那鲜红的“祭”字在黯淡的光线中显得格外刺眼,仿佛在诉说着这个小镇不为人知的秘密。林夏盯着那个字,心中充满了疑惑和恐惧,她不明白这个小镇究竟隐藏着怎样可怕的事情。
林夏拖着沉重的行李,在镇上四处寻找落脚之处,终于找到了一家看上去还算整洁的民宿。
民宿老板娘是个身材微胖的中年女人,她热情地迎了出来,可林夏却总觉得她的笑容里透着一丝说不出的怪异。
进入民宿后,老板娘往火塘里添柴,她手腕上的银镯相互碰撞,发出“叮叮当当”的声响。
林夏注意到老板娘小臂上有几道抓痕,像是被什么尖锐的东西抓过。她不禁好奇地问道:“镇上要办祭祀?我父亲是民俗学家,特意让我来……”
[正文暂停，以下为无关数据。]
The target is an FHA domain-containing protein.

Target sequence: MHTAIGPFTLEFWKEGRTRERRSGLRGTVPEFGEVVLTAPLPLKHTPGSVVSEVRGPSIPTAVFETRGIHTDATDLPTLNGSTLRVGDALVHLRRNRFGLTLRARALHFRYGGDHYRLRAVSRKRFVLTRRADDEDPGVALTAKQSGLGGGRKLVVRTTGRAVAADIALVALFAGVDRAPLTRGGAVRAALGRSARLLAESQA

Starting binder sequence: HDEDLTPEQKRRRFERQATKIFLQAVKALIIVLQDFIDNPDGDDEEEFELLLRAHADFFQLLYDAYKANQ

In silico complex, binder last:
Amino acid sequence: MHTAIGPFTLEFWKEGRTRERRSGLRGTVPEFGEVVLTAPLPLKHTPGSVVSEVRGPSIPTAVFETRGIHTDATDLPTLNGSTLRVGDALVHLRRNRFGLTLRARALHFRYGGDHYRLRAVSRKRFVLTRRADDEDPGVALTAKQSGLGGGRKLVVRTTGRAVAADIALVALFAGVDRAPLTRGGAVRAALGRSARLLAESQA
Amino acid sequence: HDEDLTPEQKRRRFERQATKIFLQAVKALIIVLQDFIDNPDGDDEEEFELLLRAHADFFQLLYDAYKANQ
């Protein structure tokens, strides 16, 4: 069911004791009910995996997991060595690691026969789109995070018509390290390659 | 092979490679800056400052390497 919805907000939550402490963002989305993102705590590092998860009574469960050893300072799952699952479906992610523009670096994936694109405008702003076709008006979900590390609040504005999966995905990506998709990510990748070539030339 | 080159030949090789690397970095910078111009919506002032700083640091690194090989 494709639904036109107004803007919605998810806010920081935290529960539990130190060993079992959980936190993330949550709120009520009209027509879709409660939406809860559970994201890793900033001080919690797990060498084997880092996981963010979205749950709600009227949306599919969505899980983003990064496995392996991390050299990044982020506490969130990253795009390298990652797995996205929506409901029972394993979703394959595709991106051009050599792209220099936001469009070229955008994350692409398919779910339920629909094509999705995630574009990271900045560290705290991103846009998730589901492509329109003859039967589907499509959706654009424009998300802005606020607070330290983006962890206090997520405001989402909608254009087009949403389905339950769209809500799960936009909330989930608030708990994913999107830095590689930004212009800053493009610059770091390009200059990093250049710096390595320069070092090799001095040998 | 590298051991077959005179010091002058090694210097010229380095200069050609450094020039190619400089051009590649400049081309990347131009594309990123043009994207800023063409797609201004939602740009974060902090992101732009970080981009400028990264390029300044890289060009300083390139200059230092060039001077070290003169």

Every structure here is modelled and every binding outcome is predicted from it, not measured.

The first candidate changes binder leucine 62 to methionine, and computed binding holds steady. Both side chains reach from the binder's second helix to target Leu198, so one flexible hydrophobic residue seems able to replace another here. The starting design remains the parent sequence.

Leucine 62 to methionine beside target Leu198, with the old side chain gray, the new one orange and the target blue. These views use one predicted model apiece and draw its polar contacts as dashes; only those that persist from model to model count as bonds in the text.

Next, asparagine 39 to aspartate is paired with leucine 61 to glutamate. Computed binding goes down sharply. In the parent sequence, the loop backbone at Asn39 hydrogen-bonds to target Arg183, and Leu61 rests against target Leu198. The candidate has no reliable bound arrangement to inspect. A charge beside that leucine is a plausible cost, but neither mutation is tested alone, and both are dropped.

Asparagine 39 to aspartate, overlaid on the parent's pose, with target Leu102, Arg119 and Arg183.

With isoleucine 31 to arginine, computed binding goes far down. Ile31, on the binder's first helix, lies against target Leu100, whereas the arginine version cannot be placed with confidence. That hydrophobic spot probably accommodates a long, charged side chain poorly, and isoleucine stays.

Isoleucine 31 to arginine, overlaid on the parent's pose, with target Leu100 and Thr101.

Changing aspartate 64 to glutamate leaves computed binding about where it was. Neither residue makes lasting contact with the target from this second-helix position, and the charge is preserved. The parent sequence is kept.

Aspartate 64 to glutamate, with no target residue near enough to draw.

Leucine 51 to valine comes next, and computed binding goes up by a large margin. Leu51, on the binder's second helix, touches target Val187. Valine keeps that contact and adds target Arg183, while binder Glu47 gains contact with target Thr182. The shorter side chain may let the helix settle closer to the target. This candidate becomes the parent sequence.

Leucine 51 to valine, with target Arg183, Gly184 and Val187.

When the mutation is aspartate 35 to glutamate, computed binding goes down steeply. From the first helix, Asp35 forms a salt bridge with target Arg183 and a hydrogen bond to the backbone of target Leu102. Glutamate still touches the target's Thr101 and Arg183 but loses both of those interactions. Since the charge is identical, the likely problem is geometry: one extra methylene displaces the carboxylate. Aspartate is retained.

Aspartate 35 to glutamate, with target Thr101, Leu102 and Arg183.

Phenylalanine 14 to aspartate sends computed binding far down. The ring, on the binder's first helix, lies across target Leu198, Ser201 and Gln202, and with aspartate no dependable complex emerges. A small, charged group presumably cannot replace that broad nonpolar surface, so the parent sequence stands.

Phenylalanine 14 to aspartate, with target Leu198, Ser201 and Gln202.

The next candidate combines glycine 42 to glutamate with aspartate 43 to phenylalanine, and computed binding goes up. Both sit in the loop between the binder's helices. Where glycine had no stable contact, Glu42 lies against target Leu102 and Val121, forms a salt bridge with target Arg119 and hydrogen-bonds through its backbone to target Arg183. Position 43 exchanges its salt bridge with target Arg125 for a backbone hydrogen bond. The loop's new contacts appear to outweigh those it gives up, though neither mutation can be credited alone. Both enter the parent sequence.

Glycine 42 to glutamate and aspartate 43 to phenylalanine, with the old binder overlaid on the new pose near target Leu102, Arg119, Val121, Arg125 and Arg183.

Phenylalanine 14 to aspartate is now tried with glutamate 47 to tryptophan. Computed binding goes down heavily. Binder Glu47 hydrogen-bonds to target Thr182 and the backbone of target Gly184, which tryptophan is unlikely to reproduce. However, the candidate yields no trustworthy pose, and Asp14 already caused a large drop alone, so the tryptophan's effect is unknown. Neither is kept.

话还没说完,只听“砰”的一声,放在一旁的陶碗突然炸裂,里面的羊奶溅到了墙面的族谱上。
林夏和老板娘都被这突如其来的变故吓了一跳。
林夏定睛看去,1913年的记载页被烧去了一角,残存的“献童男童女以安河神”字样浸在奶渍里,字迹模糊,却如溃烂的疮疤般触目惊心。
“早不搞那些了。”老板娘皱着眉头,脸上闪过一丝慌乱,随后用鞋底碾碎了地上的瓷片。
林夏却敏锐地发现,老板娘耳后有道细细的缝合线,那针脚细密得根本不像是正常活人皮肉上该有的。
就在这时,二楼传来了孩童嬉笑打闹的声音。林夏心中疑惑,明明入住登记簿上没有其他客人,这孩童的声音又是从何而来呢?
夜晚,林夏躺在床上,翻来覆去难以入眠。
子夜时分,万籁俱寂,她突然被一阵拖拽重物的声音惊醒。
她心跳急剧加速,大气都不敢出,小心翼翼地拿起手机,将镜头贴着门缝往外拍。
只见四个戴着鹿角面具的人正扛着一个麻袋下楼,麻袋的缝隙中露出半截芭比娃娃,那娃娃的金发上沾着新鲜的血渍,在昏暗的光线下显得格外恐怖。
林夏吓得捂住嘴巴,心中充满了恐惧和疑惑,这个小镇到底在搞什么名堂?
林夏强忍着内心的恐惧,决定跟上去看个究竟。
她轻手轻脚地尾随着那几个戴鹿角面具的人,一路来到了河边。
还没靠近,一股浓烈的腐臭味便扑鼻而来,熏得她几欲呕吐。
她捂住口鼻,眯着眼睛朝河边望去,只见九个戴面具的村民围成一个圈,圈子中央的石台上捆着一个穿白裙的女童。